A gathering of senior manufacturing executives – including from JLR, JCB, Nissan, Unipart, Yamazaki Mazak, and Coty – has highlighted the role that the Industrial Internet is set to play in eking out incremental performance improvement in their operations.
Executives – sharing under ‘Chatham House Rules’ – noted that manufacturing’s fundamentals were broadly unchanged over the past couple of decades, and that more attention needed to be focused on manufacturing process innovation, and not just product innovation. Data collection from manufacturing equipment, down to the level of sub-components, created both opportunity and challenge.
The opportunity centred around the ability to build more accurate physics models, and drive manufacturing optimisation through incremental improvements. There was agreement that a global best practice performance benchmark of 85% still left a lot of room for value creation – as fractional improvements delivered compounded margin gains.
The challenge was identified as being whether data collected from connected manufacturing equipment was fit for purpose. As an industry, manufacturing creates – and then discards – more data than any other industry. If data is not valued by a company, it will not be able to take advantage of the step change in performance promised by 4IR (the Fourth Industrial Revolution).
Big data vs better data?
There were differing opinions on whether the right approach was to focus on managing less data better, or whether the advent of lower cost computing resources would enable ever more efficient analysis of companies’ data lakes. Likewise there was disagreement whether speed of analysis was something to be traded for comprehensiveness of the data set being analysed. It was reckoned that for every 10% increase in the volume of data being analysed, results improved by 3%.
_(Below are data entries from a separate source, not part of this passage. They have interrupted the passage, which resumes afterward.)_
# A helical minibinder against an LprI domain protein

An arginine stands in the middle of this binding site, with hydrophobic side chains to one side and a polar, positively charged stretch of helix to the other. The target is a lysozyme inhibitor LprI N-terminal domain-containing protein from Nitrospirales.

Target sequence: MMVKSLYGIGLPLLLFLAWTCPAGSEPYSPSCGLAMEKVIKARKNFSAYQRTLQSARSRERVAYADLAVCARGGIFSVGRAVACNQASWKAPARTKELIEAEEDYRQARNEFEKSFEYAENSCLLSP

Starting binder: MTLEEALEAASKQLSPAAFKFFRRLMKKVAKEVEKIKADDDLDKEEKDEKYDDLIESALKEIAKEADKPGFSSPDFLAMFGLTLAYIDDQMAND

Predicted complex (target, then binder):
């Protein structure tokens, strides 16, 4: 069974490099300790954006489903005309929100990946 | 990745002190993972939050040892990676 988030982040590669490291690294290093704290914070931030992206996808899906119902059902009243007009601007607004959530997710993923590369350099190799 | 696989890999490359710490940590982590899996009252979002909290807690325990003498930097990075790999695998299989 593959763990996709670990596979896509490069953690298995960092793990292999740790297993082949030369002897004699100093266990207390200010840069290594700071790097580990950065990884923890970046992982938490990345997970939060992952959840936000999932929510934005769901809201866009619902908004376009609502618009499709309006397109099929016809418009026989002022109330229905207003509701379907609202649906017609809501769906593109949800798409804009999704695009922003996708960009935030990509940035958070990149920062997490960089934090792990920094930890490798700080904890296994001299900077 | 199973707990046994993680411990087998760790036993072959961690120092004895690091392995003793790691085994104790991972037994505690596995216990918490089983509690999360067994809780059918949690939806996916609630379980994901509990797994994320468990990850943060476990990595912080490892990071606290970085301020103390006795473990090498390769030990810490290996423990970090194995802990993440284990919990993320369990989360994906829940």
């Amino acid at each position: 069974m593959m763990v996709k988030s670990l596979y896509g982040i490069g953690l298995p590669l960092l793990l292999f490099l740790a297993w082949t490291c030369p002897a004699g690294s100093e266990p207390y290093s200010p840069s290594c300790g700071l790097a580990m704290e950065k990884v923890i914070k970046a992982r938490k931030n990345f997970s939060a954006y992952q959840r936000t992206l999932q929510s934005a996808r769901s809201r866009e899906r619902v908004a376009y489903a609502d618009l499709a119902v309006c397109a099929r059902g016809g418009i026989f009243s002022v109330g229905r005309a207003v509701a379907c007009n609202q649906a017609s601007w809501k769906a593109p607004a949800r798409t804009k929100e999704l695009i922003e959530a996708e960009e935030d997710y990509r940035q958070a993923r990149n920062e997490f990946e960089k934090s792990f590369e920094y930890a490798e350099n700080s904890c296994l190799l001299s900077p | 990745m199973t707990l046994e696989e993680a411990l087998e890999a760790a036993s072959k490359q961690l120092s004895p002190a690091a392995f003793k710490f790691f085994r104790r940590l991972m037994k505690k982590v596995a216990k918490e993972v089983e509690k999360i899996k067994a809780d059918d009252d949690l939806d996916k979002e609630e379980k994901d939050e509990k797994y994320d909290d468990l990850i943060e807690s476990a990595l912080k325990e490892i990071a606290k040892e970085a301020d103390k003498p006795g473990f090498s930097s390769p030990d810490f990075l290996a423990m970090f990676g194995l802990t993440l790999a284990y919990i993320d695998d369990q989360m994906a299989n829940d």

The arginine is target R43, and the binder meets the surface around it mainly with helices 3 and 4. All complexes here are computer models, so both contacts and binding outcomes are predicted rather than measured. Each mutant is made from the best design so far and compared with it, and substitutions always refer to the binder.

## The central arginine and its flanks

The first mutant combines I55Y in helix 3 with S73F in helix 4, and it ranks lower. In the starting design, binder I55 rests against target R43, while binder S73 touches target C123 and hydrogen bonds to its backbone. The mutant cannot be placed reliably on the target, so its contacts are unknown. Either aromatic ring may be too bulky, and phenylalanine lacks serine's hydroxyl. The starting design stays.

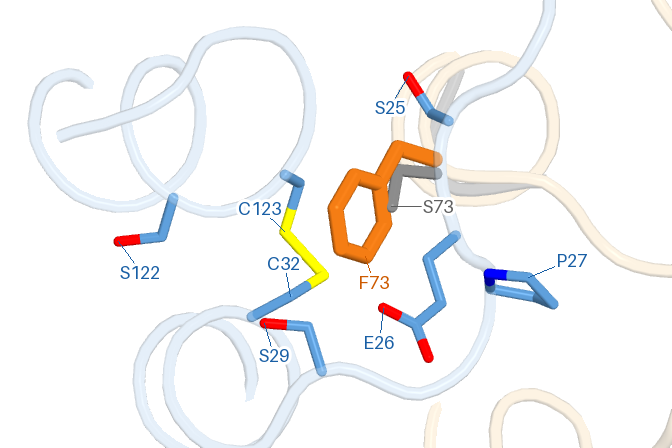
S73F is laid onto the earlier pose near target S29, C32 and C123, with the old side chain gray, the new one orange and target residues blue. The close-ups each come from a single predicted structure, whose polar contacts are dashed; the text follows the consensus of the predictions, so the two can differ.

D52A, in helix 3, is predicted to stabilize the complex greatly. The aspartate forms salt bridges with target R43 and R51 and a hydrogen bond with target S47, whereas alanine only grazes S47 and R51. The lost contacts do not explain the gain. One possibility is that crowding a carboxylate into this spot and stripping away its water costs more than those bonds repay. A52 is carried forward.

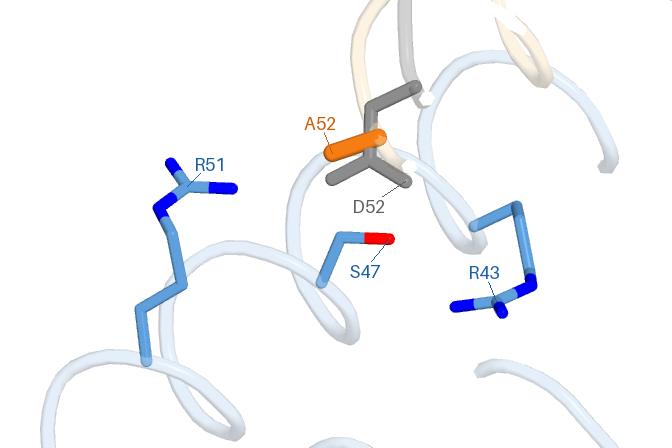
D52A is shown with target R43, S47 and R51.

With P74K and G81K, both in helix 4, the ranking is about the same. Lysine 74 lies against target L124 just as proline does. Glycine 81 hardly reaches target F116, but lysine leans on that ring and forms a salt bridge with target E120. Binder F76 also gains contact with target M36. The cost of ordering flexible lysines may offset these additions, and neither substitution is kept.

What was accepted around the table was that the Industrial Internet of Things (IoT) had created a unique opportunity to ‘embed intelligence at the edge’ – in other words to first use cheap sensors to collect, and then secondly use distributed computing power to prioritise which data was passed on for higher level analysis.
The language of credit card transaction monitoring was used by one manufacturer to highlight the fresh mindsight required to pool data and then look for anomalous transactions in order to understand what was happening in your operations in real time, and then build probabilistic models for what could happen in future.
In summary – while there was apprehension about how best manufacturers should manage rising data volumes, there was still an appetite for achieving a more granular view of operations. Whether this came from a more collaborative approach to data-sharing across the supply chain, or a deliberate search for ‘unknown unknowns’ – the desire for faster, better decision cycles was the underlying theme of the evening.